Of those deported this year, 55 percent had criminal records. That is higher than the 53 percent in 2012, but less than the 56.7 percent in 2011.
The numbers have been released at a time when the immigration issue is dominating Capitol Hill.
The Senate passed an immigration bill to legalize illegal immigrants and even to let some previously deported illegal immigrants apply to come back into the U.S. under the same terms. But prospects for getting a similar bill out of the House and striking a final compromise are increasingly dim.
On Monday, Senate Majority Leader Harry Reid, Nevada Democrat, demanded that the House take and pass the Senate bill as is, but House Speaker John A. Boehner, Ohio Republican, laughed off that suggestion, saying the Senate bill puts illegal immigrants ahead of security.
“I’ve made it clear, and I’ll make it clear again: The House does not intend to take up the Senate bill,” Mr. Boehner said. “The American people expect that we’ll have strong border security in place before we begin the process of legalizing and fixing our legal immigration system.”
The Obama administration contends it has enough funding to deport about 400,000 people each year, and Mr.
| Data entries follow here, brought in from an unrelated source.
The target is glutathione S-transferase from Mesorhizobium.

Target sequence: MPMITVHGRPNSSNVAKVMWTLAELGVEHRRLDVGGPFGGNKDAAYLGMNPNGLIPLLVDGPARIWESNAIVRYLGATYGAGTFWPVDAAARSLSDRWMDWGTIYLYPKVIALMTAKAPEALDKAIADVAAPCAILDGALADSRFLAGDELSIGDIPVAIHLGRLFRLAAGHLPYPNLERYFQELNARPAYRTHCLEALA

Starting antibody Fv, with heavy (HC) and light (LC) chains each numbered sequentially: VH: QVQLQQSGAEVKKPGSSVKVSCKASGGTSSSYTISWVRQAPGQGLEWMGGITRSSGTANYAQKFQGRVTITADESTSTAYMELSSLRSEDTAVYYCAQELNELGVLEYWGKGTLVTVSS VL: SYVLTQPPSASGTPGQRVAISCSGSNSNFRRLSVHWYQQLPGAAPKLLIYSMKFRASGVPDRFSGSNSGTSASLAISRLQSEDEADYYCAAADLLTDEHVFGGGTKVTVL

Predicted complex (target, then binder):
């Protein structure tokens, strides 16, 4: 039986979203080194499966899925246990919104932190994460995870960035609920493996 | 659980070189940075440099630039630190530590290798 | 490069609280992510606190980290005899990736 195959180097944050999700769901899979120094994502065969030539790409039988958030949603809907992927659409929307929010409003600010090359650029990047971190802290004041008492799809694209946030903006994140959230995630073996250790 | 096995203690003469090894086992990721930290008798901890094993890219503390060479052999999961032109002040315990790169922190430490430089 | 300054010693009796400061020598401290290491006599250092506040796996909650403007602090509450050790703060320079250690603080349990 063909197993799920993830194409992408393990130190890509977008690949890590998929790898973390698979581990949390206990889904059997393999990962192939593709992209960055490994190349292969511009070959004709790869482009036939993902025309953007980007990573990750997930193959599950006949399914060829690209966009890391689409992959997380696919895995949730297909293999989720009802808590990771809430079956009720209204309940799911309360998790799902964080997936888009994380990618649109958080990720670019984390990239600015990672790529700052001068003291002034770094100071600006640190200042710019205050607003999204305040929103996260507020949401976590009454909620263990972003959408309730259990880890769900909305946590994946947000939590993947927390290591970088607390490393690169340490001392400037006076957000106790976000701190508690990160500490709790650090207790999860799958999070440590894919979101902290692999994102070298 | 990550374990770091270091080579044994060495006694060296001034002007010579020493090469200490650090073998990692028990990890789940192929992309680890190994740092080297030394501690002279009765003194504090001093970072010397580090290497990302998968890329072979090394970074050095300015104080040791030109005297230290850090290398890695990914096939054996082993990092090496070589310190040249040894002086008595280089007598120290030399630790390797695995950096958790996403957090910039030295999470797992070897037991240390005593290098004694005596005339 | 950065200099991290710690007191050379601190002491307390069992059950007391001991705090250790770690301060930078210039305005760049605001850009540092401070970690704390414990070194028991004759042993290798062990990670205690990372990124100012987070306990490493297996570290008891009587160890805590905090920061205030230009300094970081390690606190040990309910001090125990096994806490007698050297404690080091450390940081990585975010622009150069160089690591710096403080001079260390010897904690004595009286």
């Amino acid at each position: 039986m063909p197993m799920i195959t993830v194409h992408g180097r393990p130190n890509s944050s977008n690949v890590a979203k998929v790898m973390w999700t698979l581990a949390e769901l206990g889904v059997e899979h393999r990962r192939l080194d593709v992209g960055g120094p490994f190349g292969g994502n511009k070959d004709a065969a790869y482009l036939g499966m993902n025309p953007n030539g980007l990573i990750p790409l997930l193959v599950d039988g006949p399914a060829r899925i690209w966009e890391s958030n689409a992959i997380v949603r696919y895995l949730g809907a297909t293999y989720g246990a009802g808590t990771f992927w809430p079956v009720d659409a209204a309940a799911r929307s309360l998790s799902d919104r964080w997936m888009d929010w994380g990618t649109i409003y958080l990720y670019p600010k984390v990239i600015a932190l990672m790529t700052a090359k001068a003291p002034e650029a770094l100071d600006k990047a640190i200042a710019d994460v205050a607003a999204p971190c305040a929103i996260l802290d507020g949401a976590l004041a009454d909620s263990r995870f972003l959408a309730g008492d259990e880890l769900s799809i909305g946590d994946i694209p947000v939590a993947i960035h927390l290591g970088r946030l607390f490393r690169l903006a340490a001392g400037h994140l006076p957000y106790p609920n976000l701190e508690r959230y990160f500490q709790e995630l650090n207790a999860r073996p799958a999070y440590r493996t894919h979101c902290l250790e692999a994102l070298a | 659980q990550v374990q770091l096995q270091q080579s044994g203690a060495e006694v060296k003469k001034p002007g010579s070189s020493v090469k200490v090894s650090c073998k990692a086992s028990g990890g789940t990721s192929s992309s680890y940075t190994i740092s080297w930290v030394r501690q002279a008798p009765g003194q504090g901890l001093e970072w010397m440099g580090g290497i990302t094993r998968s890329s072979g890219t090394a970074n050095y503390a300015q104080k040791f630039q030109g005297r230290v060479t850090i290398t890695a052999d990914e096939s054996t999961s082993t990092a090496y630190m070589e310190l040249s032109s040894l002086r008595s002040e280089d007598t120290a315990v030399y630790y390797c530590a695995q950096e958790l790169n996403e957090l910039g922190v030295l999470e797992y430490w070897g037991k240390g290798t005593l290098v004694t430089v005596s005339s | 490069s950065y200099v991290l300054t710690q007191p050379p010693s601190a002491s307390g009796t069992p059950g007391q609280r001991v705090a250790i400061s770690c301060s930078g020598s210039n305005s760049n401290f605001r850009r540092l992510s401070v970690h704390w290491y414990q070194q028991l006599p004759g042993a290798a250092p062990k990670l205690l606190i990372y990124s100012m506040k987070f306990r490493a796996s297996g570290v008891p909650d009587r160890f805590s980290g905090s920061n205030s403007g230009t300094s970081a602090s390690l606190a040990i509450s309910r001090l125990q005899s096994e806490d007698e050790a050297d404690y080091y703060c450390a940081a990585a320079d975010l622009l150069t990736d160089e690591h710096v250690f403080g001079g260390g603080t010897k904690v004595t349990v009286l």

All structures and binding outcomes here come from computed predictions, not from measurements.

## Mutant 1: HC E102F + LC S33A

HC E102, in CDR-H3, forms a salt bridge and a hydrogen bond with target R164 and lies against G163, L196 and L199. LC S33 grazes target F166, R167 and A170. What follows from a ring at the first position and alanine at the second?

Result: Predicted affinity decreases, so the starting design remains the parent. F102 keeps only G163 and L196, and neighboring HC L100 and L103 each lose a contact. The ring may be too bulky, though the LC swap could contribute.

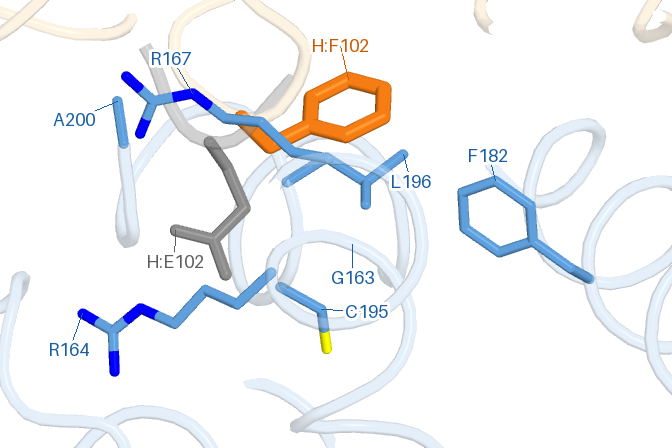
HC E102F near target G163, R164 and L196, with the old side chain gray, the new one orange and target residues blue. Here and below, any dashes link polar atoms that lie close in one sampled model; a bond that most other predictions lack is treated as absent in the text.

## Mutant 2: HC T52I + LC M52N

Obama said his agents should focus on deporting those with the most serious criminal histories or other priority categories. ICE issued several memos making most rank-and-file illegal immigrants exempt from deportation.
The most famous of those memos was issued last year and carved out so-called Dreamers, the young adults who arrived in the U.S. as children. The administration said Dreamers should not be deported and should be given work permits.
Groups that want a crackdown argue that the administration is artificially boosting its deportation statistics and say the real number being deported from the interior of the U.S. is much lower.
But immigrant rights groups say the figures show the administration is deporting many people without criminal records, which contradicts what the administration says is its position.
According to ICE statistics, the administration had deported 110,937 people who didn’t have criminal records between Oct. 1 and June 1, which comprise the first eight months of fiscal 2013.
In a statement, ICE said it is trying to balance its goals.
“U.S. Immigration and Customs Enforcement is focused on sensible, effective immigration enforcement that prioritizes the removal of criminal aliens and egregious immigration law violators,” an agency spokeswoman said.
The administration also argues that many of those it is deporting without criminal records still meet its other “priority” categories, which include fugitives who are ignoring deportation orders or repeatedly break immigration laws.